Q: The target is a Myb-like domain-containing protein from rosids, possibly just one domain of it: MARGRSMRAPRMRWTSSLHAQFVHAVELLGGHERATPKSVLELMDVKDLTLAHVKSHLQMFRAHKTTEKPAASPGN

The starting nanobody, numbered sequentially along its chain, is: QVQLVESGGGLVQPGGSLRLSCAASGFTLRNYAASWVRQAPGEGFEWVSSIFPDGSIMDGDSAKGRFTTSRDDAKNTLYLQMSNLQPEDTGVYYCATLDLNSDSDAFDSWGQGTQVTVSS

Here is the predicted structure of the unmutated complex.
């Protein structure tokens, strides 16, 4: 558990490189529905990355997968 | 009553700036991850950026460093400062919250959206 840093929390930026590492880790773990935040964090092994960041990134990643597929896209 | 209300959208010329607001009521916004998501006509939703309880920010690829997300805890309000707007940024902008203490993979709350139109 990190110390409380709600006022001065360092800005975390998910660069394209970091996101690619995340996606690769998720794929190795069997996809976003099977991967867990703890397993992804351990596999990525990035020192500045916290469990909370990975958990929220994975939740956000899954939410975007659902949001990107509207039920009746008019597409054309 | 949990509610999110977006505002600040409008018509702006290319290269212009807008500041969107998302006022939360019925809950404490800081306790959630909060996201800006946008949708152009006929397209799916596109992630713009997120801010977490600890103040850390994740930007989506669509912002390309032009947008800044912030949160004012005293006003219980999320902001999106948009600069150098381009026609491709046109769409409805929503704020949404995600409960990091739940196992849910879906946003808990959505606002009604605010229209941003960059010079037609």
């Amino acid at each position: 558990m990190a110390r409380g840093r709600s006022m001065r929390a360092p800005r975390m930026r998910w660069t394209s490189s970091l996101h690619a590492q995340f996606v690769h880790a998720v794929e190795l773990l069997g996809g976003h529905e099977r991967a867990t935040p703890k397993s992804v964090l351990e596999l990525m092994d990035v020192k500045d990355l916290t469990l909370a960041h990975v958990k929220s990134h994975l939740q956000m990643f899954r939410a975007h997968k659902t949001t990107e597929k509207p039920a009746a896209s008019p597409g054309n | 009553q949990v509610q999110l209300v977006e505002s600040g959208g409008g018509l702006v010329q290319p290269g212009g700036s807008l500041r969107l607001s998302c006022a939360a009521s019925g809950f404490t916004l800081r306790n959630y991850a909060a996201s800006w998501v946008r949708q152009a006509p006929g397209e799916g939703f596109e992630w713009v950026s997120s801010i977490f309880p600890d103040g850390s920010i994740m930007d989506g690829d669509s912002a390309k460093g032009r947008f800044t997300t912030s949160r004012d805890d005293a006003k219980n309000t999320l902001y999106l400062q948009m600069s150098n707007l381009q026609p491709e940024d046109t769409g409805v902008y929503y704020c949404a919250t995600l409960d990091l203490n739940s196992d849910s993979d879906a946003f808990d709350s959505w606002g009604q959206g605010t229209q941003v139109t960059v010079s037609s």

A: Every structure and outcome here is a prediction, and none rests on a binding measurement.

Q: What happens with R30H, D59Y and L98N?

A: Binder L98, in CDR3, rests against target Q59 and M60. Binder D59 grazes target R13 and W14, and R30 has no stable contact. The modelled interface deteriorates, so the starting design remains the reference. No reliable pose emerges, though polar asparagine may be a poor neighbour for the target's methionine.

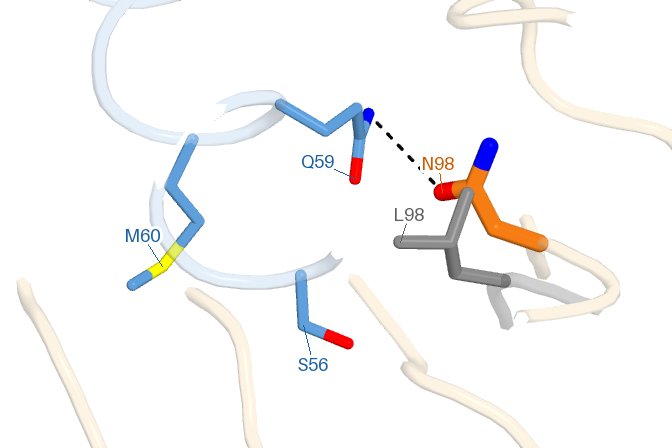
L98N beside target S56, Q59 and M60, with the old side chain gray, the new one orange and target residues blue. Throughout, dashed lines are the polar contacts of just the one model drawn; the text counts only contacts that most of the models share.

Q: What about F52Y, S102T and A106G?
____________________
INSTRUCTIONS TO FOLLOW – Scan the records above for the lines holding "The starting nanobody, numbered" and "Here is the". Transcribe those two and every line between them word for word, and no others.

FINISHED TASK –
The starting nanobody, numbered sequentially along its chain, is: QVQLVESGGGLVQPGGSLRLSCAASGFTLRNYAASWVRQAPGEGFEWVSSIFPDGSIMDGDSAKGRFTTSRDDAKNTLYLQMSNLQPEDTGVYYCATLDLNSDSDAFDSWGQGTQVTVSS

Here is the predicted structure of the unmutated complex.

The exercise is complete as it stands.